:: EXERCISE REQUIREMENTS ::
For each line of the data below that contains "beside", return that line.

Data items
┄┄┄┄┄┄┄┄┄┄
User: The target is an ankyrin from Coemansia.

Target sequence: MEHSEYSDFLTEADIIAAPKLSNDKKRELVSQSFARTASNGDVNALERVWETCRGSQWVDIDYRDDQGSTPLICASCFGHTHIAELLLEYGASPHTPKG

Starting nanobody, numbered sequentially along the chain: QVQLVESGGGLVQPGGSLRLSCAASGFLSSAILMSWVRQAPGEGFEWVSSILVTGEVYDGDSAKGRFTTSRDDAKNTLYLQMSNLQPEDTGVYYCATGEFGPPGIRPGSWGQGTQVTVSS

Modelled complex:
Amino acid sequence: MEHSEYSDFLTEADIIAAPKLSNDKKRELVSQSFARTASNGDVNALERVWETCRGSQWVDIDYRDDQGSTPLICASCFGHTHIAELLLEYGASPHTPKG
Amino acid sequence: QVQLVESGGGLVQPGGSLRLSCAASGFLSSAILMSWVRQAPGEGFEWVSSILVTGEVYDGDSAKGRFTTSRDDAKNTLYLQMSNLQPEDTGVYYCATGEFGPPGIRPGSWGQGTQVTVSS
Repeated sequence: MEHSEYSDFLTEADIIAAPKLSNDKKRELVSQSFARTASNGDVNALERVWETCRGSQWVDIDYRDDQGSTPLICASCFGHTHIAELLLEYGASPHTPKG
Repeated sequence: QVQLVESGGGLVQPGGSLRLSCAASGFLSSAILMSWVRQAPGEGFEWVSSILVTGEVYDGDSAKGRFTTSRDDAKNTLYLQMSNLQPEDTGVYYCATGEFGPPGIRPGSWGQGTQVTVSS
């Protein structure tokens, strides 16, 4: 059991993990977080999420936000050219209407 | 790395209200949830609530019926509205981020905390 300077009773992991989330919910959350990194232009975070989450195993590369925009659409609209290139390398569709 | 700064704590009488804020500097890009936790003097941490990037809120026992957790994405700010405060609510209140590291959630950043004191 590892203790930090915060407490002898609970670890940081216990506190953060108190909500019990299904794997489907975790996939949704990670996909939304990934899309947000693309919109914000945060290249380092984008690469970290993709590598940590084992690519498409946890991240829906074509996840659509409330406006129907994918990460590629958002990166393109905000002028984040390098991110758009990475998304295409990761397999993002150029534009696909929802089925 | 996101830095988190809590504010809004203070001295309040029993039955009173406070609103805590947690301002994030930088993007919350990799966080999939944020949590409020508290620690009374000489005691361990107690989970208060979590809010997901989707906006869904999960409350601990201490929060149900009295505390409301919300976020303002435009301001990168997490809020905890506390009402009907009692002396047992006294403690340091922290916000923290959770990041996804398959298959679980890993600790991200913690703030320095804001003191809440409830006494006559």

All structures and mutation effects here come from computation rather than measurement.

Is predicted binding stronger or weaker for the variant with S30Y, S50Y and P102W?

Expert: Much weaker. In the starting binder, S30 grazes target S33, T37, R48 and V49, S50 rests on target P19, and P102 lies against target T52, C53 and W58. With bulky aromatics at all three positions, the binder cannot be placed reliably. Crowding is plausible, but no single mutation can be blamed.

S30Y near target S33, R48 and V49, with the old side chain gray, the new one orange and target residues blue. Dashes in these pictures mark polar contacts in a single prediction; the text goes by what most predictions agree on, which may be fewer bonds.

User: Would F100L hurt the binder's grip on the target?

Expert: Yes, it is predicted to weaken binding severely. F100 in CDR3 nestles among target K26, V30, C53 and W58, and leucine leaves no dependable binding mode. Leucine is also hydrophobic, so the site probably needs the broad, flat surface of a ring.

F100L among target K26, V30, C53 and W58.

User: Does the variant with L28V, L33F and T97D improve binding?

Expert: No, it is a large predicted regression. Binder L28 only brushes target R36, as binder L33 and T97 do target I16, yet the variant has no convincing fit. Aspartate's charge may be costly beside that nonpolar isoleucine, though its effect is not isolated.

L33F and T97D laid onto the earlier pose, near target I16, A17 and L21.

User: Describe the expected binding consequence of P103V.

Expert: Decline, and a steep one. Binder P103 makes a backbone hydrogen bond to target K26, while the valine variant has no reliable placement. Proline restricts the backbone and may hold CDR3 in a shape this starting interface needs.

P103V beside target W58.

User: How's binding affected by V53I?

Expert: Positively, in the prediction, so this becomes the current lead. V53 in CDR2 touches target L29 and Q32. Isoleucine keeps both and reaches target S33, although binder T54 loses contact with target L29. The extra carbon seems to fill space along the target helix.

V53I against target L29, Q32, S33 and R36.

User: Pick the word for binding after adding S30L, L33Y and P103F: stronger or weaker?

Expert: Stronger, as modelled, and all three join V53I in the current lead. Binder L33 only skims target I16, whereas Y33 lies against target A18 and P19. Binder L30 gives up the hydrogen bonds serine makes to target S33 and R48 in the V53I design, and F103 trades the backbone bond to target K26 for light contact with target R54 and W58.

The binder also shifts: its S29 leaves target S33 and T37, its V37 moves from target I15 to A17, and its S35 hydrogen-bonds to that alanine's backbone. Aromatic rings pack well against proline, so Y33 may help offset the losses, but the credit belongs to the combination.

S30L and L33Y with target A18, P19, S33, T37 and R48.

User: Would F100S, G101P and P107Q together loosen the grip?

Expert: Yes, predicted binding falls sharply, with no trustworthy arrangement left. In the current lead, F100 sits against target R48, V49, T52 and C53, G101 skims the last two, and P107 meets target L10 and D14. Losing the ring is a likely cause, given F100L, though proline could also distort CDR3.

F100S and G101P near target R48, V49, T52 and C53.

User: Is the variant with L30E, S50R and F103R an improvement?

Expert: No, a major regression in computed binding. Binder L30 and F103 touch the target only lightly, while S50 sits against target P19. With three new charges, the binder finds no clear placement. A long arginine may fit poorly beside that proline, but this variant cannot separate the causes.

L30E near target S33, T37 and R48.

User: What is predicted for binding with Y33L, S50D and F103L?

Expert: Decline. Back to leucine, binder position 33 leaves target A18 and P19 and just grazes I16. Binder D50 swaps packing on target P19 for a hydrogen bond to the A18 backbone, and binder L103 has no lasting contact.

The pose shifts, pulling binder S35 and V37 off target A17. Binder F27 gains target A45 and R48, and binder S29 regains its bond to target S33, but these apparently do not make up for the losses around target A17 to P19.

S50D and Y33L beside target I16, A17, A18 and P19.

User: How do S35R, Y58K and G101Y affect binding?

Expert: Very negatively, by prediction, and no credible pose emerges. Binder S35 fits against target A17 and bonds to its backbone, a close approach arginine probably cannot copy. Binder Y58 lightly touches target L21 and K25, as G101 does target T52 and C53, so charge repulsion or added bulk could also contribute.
┄┄┄┄┄┄┄┄┄┄
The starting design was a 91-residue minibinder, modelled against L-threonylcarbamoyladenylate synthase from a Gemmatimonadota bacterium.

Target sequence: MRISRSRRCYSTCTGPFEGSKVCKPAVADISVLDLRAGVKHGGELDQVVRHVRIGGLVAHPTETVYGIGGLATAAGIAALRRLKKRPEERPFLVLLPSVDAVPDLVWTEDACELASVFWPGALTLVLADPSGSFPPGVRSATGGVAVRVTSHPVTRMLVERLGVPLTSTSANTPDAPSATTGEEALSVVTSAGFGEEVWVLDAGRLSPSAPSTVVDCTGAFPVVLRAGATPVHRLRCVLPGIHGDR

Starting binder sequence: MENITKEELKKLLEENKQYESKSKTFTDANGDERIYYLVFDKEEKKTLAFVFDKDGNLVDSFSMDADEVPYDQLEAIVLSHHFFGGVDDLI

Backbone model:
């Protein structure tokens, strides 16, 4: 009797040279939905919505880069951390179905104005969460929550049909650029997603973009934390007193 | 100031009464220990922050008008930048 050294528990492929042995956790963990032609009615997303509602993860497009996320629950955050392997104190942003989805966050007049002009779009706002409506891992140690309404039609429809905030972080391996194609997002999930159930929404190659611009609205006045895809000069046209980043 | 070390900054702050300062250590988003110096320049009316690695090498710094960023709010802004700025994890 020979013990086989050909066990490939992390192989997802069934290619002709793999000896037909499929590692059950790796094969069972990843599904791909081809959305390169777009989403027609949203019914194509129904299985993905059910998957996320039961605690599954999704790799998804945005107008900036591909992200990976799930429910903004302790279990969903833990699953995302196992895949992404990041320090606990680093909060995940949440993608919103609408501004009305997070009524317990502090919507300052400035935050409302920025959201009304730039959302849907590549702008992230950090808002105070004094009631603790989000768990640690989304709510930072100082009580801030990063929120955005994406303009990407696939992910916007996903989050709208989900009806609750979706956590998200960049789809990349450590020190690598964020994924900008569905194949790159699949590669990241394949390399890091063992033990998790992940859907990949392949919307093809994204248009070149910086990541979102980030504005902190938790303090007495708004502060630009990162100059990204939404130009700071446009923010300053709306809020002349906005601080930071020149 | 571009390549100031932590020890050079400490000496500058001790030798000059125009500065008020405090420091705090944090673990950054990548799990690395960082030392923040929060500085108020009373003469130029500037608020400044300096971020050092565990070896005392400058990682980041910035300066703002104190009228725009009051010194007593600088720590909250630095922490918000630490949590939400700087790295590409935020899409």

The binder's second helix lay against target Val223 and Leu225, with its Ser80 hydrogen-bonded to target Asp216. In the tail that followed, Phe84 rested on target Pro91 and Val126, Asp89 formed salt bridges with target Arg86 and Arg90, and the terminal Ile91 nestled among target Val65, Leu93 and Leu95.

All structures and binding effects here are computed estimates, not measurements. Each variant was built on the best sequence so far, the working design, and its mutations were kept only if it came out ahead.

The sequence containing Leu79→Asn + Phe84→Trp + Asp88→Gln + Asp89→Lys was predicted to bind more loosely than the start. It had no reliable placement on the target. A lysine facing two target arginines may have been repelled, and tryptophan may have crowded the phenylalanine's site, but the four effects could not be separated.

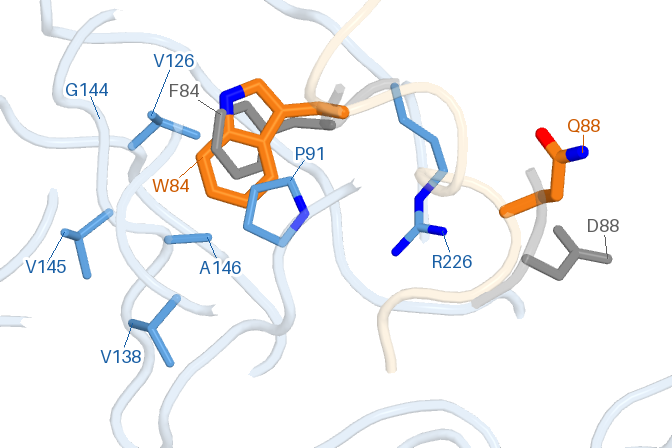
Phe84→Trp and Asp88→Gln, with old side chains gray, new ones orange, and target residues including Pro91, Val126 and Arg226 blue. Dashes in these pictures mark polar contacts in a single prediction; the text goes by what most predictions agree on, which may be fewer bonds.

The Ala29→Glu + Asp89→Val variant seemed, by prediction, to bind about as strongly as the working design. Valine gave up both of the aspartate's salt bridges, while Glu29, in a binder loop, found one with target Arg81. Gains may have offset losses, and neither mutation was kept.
┄┄┄┄┄┄┄┄┄┄
:: EXERCISE RESULT ::
Expert: No, it is a large predicted regression. Binder L28 only brushes target R36, as binder L33 and T97 do target I16, yet the variant has no convincing fit. Aspartate's charge may be costly beside that nonpolar isoleucine, though its effect is not isolated.
P103V beside target W58.
Expert: No, a major regression in computed binding. Binder L30 and F103 touch the target only lightly, while S50 sits against target P19. With three new charges, the binder finds no clear placement. A long arginine may fit poorly beside that proline, but this variant cannot separate the causes.
S50D and Y33L beside target I16, A17, A18 and P19.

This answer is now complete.